(WORK TASK) Copy every line from the records below that carries the word "described".

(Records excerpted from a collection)
Start of Block

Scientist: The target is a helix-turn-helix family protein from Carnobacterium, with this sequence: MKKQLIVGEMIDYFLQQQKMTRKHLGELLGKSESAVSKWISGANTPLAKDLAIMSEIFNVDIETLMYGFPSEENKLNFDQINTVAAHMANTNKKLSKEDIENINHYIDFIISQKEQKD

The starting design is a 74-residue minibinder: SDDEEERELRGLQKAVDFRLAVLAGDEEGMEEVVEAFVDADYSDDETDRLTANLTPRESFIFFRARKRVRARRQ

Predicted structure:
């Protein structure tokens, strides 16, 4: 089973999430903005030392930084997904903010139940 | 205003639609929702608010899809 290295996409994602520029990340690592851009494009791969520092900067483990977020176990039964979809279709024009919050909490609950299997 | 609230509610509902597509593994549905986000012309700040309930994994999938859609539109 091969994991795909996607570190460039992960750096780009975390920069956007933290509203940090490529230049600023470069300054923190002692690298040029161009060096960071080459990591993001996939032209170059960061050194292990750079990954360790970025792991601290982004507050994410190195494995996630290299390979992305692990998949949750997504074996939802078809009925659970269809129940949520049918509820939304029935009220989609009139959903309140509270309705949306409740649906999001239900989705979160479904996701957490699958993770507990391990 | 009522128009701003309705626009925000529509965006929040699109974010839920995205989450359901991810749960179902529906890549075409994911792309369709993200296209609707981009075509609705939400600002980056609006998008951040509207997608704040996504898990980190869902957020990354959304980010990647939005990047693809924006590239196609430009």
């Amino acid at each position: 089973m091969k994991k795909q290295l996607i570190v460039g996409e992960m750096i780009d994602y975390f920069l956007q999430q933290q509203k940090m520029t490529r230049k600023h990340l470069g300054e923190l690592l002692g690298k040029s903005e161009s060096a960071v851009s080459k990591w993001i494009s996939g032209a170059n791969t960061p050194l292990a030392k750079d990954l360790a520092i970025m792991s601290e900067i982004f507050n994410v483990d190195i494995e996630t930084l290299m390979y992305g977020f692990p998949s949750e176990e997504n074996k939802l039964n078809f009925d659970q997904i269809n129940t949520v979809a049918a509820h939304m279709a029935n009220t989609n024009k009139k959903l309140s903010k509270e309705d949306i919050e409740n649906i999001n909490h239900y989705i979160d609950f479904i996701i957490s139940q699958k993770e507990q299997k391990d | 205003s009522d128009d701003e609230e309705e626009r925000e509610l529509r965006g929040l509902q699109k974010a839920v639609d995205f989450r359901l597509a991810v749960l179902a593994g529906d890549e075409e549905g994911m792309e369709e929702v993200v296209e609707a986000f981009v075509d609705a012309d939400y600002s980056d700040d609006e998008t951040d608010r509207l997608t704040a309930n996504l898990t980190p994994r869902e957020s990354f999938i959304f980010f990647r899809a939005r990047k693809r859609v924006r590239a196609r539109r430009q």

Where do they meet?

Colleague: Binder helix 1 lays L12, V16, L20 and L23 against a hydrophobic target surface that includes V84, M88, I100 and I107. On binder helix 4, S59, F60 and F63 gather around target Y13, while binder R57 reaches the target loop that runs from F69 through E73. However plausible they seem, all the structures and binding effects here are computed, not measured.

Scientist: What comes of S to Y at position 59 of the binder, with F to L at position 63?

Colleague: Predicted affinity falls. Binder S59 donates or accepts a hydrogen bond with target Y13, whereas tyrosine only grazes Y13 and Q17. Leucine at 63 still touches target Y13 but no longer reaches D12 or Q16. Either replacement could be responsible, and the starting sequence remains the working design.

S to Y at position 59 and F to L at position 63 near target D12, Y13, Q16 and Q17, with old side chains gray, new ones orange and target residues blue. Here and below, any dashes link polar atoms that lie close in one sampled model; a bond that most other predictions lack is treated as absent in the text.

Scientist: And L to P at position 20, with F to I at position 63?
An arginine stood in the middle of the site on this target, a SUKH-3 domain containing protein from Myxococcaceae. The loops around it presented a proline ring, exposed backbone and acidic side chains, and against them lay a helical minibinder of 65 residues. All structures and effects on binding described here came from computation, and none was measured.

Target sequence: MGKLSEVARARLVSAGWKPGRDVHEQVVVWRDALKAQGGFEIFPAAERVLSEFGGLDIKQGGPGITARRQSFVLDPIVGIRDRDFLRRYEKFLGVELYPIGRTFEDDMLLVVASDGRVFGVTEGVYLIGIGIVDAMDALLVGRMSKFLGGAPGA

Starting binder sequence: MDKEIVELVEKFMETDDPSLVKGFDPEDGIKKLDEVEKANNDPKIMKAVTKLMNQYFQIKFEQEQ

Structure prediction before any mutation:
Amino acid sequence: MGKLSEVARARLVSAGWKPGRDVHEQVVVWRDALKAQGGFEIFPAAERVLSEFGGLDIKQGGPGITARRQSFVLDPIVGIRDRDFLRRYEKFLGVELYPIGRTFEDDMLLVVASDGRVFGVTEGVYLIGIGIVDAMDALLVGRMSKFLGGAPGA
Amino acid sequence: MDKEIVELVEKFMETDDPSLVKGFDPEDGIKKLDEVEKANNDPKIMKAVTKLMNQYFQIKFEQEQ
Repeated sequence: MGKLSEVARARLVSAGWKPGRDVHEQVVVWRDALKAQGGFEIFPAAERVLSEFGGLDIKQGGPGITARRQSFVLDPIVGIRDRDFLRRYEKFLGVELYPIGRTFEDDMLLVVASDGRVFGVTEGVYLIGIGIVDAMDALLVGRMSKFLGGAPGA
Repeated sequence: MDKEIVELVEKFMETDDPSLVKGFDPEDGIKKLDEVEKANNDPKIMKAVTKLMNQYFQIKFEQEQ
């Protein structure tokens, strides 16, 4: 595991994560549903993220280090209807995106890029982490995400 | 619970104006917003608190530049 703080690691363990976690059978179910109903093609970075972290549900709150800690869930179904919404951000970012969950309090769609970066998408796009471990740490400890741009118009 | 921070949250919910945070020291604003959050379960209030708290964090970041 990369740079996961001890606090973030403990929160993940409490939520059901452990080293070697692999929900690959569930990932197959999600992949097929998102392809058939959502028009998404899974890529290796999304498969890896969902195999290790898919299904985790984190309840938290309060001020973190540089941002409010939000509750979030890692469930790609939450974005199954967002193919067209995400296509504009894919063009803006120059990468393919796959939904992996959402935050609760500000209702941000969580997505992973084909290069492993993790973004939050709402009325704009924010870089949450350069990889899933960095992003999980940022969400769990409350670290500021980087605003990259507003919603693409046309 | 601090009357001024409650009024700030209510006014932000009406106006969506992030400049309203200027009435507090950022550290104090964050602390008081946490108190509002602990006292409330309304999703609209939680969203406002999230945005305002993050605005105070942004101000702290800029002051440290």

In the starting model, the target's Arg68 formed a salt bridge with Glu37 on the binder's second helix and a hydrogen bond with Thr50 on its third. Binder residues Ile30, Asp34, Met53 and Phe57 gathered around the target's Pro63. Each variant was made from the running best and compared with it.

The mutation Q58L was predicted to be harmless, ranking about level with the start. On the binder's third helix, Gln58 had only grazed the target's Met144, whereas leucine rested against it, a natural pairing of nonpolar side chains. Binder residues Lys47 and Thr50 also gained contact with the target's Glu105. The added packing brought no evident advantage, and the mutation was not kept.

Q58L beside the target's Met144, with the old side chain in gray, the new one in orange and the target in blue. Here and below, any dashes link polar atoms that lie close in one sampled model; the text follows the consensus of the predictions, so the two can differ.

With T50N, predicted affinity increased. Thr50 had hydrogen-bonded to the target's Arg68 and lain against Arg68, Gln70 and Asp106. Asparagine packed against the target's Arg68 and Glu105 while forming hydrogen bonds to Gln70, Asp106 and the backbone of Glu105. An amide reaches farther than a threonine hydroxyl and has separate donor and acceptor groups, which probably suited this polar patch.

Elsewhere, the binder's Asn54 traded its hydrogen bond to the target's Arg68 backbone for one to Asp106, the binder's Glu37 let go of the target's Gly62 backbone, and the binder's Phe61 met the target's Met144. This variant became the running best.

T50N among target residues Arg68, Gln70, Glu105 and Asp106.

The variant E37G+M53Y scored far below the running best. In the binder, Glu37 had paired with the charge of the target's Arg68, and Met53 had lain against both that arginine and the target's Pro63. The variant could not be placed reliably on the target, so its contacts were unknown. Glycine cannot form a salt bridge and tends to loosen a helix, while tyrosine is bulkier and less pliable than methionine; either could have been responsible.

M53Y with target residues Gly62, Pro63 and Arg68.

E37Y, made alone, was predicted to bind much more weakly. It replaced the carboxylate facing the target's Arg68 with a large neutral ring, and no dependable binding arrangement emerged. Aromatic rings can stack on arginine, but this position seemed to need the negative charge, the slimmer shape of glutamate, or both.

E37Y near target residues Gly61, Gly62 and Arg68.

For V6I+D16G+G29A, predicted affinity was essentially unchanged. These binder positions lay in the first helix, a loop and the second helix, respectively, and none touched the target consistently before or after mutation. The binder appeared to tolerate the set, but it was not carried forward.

End of Block
Start of Block

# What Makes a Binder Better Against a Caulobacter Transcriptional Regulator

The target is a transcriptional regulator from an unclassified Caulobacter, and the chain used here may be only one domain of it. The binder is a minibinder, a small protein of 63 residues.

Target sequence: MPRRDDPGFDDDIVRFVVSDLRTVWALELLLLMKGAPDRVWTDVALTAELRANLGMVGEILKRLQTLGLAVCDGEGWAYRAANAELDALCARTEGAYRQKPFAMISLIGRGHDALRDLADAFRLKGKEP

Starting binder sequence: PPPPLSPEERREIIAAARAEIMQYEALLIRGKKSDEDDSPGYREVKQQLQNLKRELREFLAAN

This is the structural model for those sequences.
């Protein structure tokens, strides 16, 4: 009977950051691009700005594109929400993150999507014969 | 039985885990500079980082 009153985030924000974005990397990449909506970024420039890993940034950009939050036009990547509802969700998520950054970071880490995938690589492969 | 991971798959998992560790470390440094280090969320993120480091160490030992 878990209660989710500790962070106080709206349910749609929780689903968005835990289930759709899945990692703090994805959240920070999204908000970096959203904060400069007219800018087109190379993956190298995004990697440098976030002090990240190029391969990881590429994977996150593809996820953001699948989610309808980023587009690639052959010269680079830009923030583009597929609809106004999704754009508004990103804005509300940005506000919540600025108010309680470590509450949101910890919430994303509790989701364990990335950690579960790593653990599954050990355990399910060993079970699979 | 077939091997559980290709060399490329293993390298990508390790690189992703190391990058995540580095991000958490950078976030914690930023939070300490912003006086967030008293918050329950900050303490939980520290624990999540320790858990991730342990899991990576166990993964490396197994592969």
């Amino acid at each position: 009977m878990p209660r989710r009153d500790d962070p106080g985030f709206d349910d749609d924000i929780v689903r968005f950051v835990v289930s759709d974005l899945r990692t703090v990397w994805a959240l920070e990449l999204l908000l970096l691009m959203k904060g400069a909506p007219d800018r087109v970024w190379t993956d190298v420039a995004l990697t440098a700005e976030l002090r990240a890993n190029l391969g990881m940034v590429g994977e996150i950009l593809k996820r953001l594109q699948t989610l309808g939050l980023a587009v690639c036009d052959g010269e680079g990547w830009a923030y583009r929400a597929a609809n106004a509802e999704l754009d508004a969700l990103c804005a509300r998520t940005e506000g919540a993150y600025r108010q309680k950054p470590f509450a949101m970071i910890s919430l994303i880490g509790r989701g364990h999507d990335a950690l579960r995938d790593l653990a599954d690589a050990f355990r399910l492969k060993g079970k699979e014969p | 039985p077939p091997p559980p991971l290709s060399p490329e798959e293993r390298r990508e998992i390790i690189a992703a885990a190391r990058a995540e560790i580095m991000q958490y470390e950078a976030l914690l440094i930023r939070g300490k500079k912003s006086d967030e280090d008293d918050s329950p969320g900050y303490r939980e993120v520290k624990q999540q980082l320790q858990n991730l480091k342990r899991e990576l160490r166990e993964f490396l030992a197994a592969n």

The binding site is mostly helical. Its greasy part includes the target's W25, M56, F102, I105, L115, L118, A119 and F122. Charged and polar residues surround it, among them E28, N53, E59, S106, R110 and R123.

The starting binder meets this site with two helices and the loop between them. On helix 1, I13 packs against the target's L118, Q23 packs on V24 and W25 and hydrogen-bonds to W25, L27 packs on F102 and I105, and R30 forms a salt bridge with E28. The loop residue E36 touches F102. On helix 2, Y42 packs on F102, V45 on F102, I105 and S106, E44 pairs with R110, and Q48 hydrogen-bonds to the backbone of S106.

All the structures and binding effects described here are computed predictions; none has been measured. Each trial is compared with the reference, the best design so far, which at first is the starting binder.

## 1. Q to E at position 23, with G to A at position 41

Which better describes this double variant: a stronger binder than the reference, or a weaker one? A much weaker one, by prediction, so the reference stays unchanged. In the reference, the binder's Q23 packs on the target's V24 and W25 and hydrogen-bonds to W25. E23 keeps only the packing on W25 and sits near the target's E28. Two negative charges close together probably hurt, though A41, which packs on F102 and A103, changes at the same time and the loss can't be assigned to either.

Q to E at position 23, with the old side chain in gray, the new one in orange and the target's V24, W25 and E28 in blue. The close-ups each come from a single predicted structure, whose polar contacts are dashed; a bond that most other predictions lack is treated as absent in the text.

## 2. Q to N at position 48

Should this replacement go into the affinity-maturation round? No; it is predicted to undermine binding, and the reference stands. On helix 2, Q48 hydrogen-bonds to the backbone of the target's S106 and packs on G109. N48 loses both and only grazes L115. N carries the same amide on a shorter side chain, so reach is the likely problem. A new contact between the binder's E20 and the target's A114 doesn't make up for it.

End of Block
Start of Block

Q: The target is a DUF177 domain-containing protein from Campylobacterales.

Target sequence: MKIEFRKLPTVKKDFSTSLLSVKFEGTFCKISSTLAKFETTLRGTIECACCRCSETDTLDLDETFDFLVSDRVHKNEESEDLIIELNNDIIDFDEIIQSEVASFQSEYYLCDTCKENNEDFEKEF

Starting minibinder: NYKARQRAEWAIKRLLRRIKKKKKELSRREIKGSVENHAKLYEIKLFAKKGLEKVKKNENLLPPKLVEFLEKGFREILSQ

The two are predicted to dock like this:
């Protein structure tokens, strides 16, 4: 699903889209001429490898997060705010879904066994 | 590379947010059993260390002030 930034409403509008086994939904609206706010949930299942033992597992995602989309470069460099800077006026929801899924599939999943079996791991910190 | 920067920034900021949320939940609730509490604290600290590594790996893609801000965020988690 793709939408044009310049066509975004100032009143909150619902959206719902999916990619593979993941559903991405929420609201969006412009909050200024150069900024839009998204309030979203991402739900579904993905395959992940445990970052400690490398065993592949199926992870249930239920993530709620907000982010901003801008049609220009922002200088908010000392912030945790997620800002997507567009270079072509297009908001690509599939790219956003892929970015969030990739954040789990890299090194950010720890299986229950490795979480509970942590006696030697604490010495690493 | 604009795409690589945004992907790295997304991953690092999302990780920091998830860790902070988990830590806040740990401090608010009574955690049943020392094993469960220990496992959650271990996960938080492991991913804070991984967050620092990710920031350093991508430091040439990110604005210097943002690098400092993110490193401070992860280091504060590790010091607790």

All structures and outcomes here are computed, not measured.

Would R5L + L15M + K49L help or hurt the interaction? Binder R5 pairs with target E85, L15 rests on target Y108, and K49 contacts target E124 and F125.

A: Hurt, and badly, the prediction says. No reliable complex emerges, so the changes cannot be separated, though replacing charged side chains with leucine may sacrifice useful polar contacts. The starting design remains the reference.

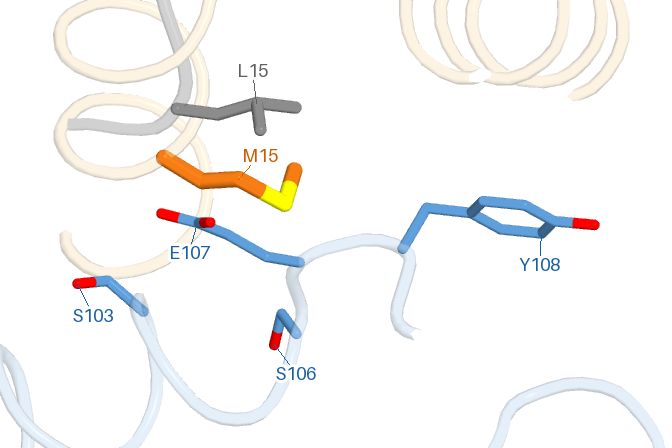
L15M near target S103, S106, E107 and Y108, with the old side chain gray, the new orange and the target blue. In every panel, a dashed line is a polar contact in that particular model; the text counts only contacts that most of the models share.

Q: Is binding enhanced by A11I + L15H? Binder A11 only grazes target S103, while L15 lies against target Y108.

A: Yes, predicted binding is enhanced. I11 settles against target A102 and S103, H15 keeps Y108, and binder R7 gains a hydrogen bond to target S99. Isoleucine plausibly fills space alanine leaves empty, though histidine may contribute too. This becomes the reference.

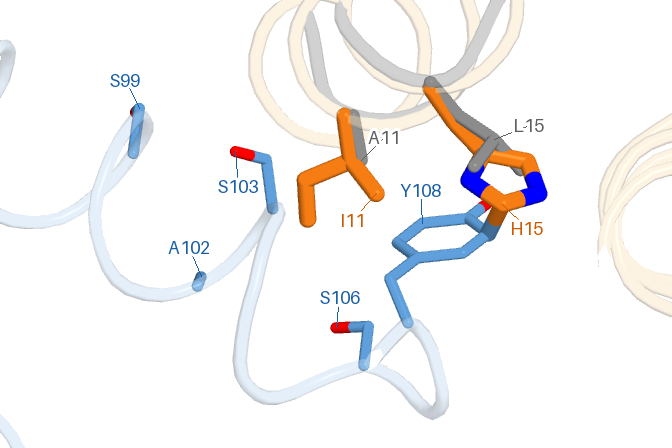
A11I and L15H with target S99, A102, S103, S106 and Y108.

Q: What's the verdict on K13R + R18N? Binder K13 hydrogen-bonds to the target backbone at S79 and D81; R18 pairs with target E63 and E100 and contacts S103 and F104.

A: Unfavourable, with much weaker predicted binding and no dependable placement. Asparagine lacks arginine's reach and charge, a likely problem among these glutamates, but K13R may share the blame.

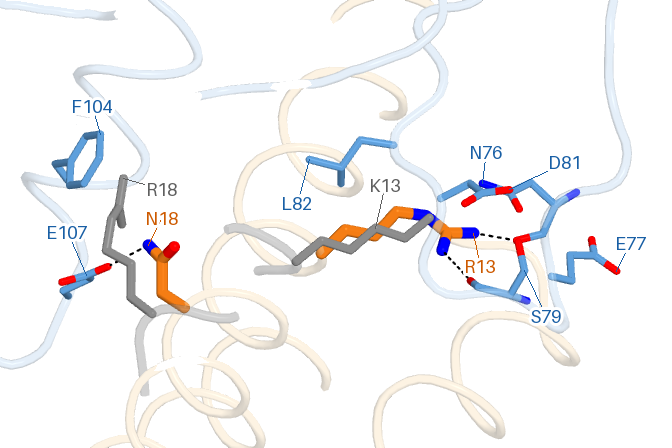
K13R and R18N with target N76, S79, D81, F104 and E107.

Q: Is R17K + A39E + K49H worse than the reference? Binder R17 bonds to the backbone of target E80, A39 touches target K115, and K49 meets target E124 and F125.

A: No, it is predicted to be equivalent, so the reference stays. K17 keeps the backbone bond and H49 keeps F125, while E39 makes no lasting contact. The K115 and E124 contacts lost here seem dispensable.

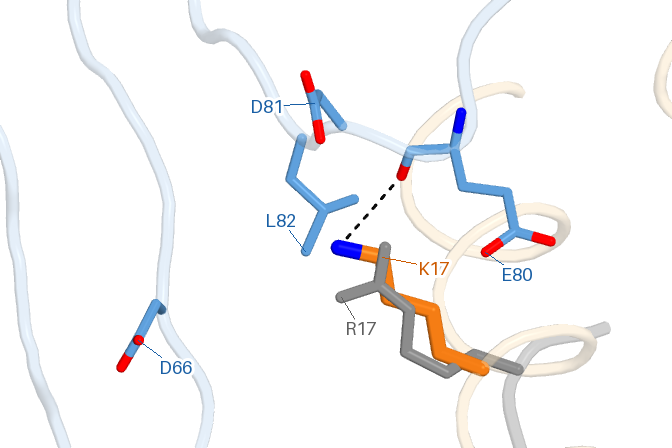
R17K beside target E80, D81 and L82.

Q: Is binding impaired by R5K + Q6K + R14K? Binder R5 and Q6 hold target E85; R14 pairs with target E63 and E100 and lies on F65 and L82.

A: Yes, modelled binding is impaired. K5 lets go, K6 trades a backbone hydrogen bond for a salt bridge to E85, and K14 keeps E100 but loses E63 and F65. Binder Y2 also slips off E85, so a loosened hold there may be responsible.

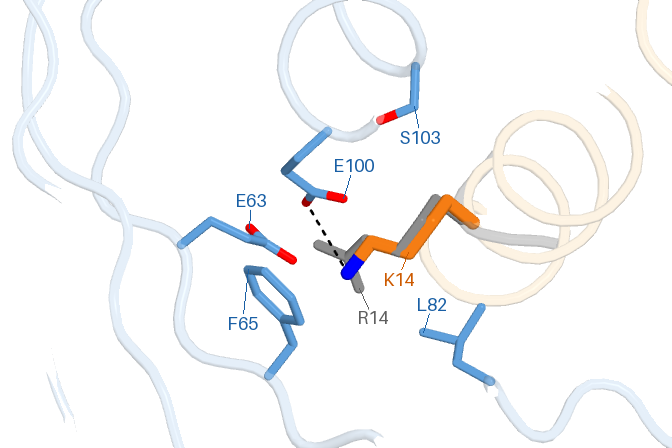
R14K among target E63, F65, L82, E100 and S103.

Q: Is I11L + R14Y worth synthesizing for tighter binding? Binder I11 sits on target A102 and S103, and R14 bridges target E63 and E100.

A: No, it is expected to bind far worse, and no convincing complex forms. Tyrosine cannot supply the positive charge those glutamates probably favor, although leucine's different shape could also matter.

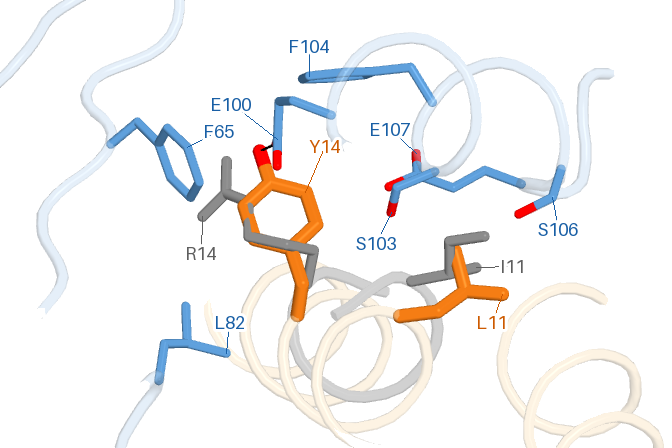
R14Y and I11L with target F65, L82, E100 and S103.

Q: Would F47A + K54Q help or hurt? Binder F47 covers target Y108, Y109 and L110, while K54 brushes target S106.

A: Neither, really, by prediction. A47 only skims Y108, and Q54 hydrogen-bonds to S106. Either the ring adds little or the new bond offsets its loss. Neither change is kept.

End of Block

(WRITTEN REPLY)
An arginine stood in the middle of the site on this target, a SUKH-3 domain containing protein from Myxococcaceae. The loops around it presented a proline ring, exposed backbone and acidic side chains, and against them lay a helical minibinder of 65 residues. All structures and effects on binding described here came from computation, and none was measured.
All the structures and binding effects described here are computed predictions; none has been measured. Each trial is compared with the reference, the best design so far, which at first is the starting binder.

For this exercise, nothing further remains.